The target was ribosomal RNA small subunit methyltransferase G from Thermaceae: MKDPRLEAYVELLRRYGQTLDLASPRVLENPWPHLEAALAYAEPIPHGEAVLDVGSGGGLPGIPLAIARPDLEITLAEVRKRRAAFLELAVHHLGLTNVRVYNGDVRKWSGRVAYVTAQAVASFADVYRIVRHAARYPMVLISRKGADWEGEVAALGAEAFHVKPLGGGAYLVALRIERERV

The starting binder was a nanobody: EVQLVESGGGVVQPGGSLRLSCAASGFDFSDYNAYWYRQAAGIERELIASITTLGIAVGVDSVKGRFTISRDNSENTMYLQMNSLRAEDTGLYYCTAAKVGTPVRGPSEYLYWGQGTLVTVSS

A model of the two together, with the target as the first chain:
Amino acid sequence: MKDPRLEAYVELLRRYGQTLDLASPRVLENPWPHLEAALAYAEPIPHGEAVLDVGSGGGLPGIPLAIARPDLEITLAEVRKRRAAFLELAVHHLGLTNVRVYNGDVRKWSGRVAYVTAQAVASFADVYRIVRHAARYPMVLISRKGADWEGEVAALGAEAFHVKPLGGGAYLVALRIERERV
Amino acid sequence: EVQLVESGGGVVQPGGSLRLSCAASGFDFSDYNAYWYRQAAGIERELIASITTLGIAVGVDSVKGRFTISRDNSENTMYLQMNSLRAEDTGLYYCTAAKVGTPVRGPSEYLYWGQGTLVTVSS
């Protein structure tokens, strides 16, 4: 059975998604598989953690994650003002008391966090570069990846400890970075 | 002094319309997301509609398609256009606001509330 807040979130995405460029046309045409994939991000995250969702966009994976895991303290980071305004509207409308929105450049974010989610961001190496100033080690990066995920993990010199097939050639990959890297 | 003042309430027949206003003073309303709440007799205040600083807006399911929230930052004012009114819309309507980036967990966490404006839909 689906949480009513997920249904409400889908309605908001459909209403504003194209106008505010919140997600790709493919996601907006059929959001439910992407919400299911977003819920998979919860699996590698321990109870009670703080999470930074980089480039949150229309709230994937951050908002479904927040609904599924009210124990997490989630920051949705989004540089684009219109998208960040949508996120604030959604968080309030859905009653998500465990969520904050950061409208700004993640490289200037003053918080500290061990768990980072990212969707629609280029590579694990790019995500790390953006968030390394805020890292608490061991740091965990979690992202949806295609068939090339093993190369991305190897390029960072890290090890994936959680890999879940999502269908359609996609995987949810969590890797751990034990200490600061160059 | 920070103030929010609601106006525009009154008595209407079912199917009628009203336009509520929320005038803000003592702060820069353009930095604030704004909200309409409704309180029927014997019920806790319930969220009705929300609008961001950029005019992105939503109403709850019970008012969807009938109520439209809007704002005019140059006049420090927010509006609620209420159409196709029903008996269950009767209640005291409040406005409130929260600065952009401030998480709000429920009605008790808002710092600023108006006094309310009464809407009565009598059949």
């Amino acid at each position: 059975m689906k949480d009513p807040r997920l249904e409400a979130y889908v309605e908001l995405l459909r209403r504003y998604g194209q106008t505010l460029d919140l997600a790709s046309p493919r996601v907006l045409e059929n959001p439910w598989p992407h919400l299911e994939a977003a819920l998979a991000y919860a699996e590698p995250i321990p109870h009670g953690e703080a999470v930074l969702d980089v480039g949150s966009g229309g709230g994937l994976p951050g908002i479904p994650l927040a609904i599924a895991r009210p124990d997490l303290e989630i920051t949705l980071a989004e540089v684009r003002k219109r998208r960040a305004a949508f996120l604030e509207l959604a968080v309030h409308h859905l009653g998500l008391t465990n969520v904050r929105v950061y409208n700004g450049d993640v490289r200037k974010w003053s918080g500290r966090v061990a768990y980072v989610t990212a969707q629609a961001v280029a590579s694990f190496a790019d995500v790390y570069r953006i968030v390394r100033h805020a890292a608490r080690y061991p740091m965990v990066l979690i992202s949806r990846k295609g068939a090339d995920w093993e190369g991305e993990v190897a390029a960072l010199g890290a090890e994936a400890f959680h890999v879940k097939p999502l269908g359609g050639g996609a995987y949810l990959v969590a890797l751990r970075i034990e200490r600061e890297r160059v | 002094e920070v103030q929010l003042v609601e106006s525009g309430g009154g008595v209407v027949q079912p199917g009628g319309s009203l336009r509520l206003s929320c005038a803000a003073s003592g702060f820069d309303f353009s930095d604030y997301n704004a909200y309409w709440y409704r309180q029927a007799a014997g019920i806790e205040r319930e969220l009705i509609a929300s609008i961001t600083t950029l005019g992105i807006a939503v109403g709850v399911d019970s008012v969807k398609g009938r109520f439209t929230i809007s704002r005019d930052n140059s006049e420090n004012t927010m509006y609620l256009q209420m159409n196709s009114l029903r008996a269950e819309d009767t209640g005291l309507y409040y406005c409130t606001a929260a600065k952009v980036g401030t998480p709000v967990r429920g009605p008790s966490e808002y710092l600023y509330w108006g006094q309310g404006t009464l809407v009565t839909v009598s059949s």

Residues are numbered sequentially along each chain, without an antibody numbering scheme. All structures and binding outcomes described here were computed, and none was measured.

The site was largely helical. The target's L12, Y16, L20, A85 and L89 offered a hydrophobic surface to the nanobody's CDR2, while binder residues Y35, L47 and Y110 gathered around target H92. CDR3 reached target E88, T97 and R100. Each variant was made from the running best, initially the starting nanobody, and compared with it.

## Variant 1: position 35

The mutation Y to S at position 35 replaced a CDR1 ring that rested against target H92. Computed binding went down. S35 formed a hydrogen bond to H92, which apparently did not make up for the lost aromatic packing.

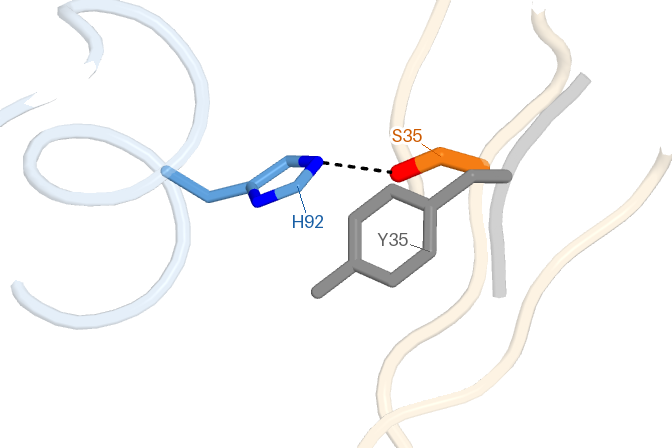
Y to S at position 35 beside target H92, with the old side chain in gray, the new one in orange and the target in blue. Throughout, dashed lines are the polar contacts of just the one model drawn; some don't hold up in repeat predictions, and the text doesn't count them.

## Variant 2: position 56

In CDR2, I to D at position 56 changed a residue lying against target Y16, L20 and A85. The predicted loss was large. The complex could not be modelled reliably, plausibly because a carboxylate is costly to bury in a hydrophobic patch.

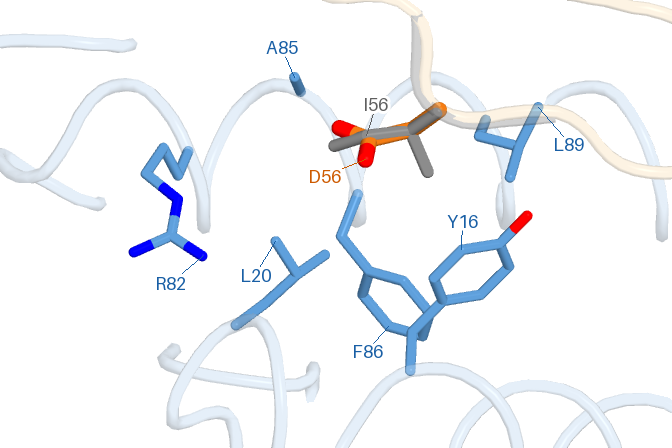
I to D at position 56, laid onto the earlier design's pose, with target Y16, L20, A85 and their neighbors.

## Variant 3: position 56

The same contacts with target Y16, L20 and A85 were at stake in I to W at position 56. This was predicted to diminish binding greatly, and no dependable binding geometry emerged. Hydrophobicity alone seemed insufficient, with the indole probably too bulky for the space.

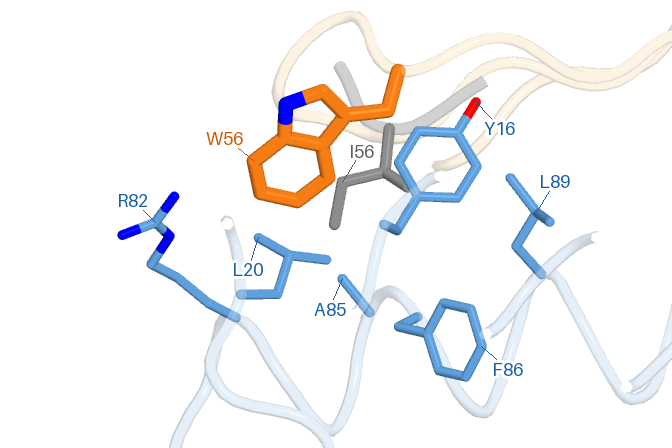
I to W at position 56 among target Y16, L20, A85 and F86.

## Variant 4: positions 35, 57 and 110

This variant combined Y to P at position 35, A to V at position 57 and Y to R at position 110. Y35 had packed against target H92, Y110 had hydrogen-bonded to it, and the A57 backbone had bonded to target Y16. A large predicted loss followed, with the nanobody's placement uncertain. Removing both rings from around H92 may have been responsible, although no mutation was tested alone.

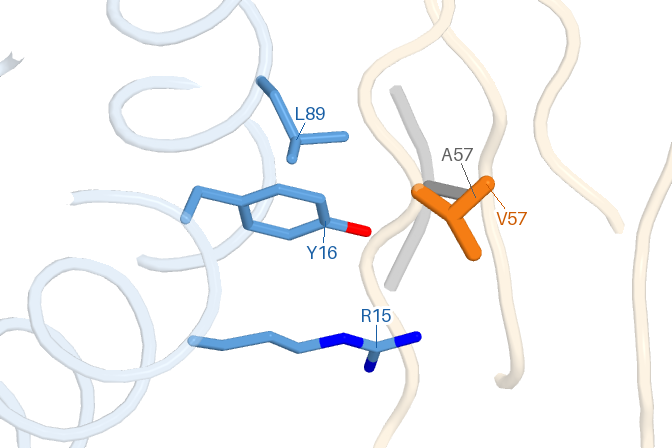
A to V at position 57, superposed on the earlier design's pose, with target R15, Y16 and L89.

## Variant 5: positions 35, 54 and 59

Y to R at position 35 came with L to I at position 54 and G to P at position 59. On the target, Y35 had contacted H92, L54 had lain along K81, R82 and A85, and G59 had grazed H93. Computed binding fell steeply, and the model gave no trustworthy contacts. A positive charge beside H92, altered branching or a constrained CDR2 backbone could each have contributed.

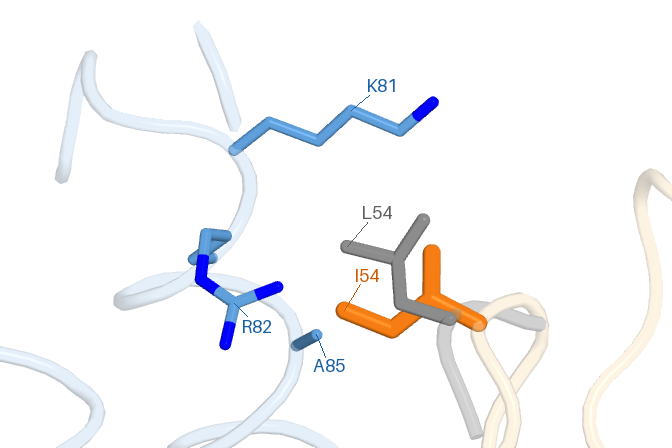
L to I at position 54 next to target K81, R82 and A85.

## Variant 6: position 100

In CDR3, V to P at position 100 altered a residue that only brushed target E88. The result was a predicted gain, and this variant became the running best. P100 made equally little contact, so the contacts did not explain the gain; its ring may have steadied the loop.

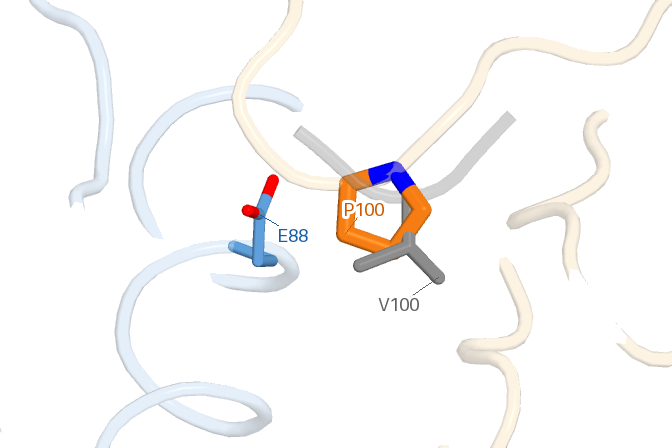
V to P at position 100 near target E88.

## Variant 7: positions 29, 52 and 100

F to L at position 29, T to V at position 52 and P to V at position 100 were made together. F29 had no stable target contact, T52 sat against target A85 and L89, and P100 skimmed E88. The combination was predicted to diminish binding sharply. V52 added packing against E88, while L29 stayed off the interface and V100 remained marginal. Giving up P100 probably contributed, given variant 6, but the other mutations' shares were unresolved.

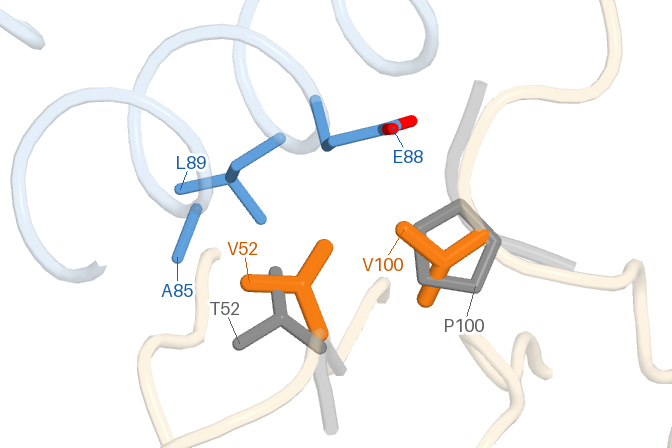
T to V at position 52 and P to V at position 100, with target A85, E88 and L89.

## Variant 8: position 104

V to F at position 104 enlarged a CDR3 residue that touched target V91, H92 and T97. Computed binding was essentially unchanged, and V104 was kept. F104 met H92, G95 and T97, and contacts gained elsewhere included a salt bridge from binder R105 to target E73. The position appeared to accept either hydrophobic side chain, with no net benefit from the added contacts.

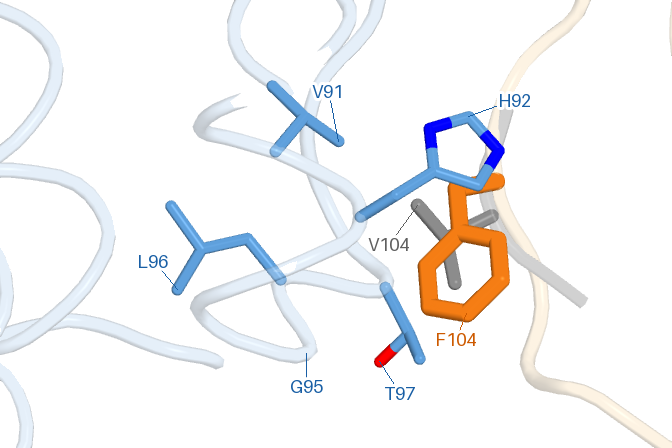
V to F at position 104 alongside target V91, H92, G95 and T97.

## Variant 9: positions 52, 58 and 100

◆ Work order:
Take from the material above every line that includes the word "while".

◆ Task solution:
The site was largely helical. The target's L12, Y16, L20, A85 and L89 offered a hydrophobic surface to the nanobody's CDR2, while binder residues Y35, L47 and Y110 gathered around target H92. CDR3 reached target E88, T97 and R100. Each variant was made from the running best, initially the starting nanobody, and compared with it.
F to L at position 29, T to V at position 52 and P to V at position 100 were made together. F29 had no stable target contact, T52 sat against target A85 and L89, and P100 skimmed E88. The combination was predicted to diminish binding sharply. V52 added packing against E88, while L29 stayed off the interface and V100 remained marginal. Giving up P100 probably contributed, given variant 6, but the other mutations' shares were unresolved.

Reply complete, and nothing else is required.